El Mago de Oz

Cómo pasa el tiempo, ¿verdad? Estaba haciendo memoria y me he dado cuenta de que ya hace un mes desde que viajé a Londres. Un mes. Y parece que fue ayer. Creo que nunca les conté una de las cosas más bonitas que vi allí: el musical de ‘El Mago de Oz’. Espectacular. No sé si han estado alguna vez en una obra de grandes proporciones (otro día hablamos de ‘El Rey León’, qué barbaridad), pero es una puerta a otra dimensión. La facilidad tan pasmosa para sentirnos interpelados por las canciones, la cercanía de los actores, el ritmo de la música, es un regalo.

También está el hecho de que la historia nunca defrauda. Lo que sucede con la aventura de Dorothy es que siempre guarda un nuevo mensaje para el espectador (o lector). Porque cada personaje es un estado de ánimo por el que, sin querer, te ves identificado. Unas veces serás una niña que busca romper las fronteras y que no lo consigue por fuerzas externas, brujas que se interponen entre tú y tu objetivo (una carrera, un sueño, una persona). También puedes reconocerte en un fiel espantapájaros, siempre dispuesto a resolver los problemas de los demás, pero inútil para afrontar los propios. Sin cerebro.

Quizás, seas un fuerte e intrépido hombre de hojalata, capaz de recibir todos los balazos del mundo gracias a una coraza impenetrable. Tanto, que no puedes sentir, vibrar, llorar, amar… O, quién sabe, tal vez le toque interpretar a un león de aspecto fiero, de imagen poderosa de cara a la galería, pero incapaz de arriesgar nada.

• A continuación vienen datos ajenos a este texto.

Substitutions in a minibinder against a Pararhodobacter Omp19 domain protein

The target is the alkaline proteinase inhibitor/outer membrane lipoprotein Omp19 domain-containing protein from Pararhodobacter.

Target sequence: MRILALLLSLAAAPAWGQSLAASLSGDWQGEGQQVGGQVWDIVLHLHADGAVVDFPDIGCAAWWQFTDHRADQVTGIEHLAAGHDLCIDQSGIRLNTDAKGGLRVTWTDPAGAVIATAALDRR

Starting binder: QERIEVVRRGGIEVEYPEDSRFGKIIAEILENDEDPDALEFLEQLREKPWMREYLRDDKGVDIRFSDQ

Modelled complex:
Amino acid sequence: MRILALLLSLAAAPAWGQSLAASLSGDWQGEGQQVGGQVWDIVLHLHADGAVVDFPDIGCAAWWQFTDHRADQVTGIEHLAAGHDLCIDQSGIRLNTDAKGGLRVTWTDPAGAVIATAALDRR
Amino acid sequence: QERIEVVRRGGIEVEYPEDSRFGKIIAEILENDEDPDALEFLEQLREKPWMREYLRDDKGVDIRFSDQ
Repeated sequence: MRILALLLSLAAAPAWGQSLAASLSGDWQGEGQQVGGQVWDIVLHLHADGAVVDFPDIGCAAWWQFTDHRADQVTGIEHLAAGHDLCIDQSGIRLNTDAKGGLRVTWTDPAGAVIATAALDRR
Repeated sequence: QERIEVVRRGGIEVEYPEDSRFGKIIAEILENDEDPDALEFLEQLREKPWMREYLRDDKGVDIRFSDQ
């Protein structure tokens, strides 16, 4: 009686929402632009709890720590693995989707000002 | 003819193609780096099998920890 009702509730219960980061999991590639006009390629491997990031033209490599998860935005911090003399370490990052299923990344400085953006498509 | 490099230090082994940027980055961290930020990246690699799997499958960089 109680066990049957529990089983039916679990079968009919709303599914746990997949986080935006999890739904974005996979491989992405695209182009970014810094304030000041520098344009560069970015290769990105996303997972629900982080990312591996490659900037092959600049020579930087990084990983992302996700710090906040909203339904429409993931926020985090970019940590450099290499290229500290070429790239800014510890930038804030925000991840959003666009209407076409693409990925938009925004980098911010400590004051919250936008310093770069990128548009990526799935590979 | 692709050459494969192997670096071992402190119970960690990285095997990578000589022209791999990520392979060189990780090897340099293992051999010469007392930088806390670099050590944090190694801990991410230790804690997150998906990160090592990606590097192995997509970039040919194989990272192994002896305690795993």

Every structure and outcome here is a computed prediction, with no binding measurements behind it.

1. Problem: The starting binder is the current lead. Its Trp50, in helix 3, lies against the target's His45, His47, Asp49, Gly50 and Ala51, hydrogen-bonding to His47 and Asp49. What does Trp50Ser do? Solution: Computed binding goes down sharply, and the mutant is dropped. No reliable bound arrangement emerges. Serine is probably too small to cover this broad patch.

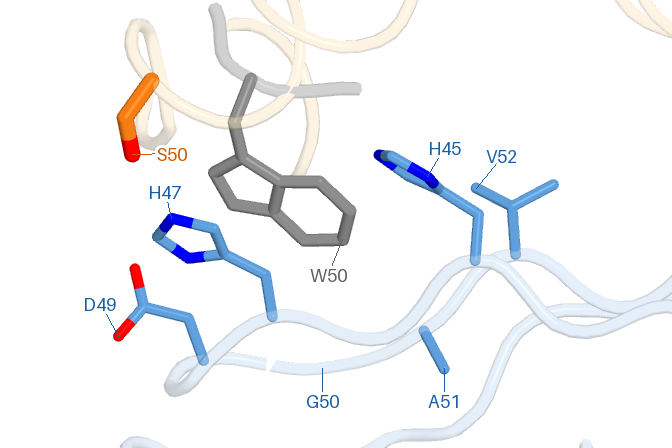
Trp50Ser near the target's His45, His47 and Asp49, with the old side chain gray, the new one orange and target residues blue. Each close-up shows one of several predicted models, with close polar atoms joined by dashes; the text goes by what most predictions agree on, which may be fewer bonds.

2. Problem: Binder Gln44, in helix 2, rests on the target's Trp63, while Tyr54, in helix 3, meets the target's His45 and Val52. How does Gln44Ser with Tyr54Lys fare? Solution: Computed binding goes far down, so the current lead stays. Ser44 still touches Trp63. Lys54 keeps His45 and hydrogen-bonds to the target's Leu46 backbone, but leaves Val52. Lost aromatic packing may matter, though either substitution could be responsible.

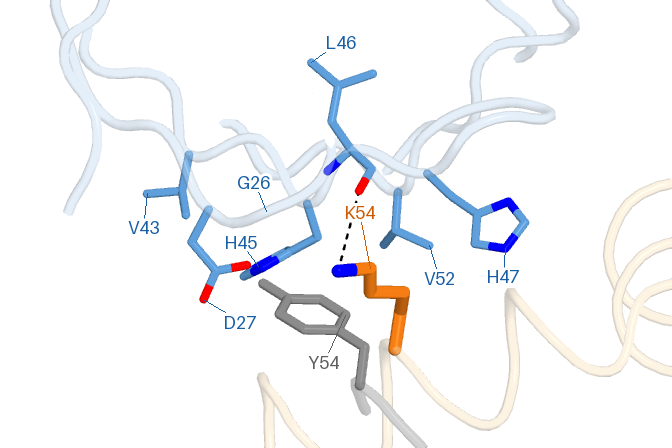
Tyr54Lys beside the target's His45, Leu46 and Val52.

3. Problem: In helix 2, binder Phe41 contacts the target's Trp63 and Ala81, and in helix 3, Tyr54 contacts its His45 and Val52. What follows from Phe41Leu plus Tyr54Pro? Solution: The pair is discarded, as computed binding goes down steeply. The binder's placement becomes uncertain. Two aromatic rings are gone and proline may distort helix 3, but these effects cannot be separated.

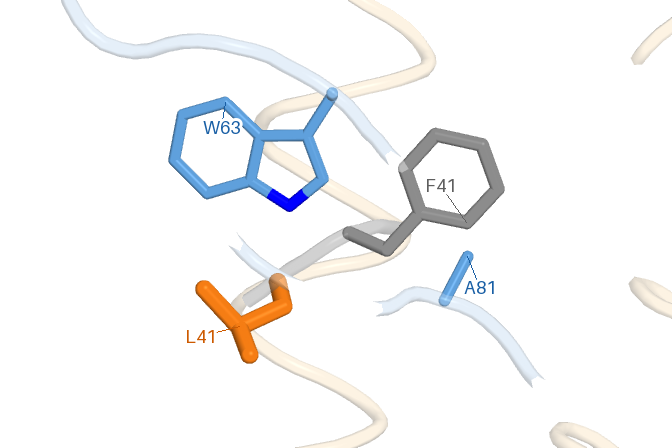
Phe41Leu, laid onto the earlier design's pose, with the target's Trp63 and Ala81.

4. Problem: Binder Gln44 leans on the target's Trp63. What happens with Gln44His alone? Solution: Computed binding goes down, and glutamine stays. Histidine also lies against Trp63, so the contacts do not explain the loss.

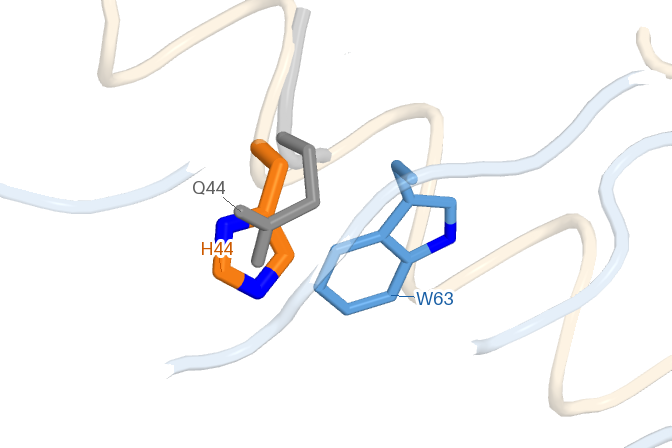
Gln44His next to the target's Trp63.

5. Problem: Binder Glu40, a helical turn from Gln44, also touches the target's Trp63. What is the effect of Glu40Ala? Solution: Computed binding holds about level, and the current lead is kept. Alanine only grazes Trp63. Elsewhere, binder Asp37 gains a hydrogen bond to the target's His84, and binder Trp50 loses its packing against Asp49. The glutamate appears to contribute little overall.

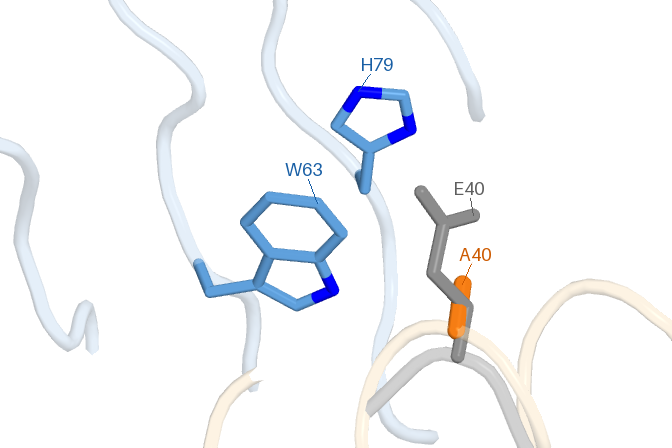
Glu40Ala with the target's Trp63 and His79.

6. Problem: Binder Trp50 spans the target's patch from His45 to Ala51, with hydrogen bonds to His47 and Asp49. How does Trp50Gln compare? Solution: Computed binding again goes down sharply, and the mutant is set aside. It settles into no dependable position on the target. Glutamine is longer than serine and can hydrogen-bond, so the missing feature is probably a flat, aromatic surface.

Y, el que no arriesga, ya saben: no gana.

‘El Mago de Oz’ es una batalla contra los complejos. Contra las inseguridades que nos impiden crecer y pasar de página. Contra esas estupideces que nos dejan parados, en una cuneta de baldosas amarillas, esperando a que alguien nos diga lo que tenemos que hacer. Cuando, en realidad, sólo bastaba dar un primer paso.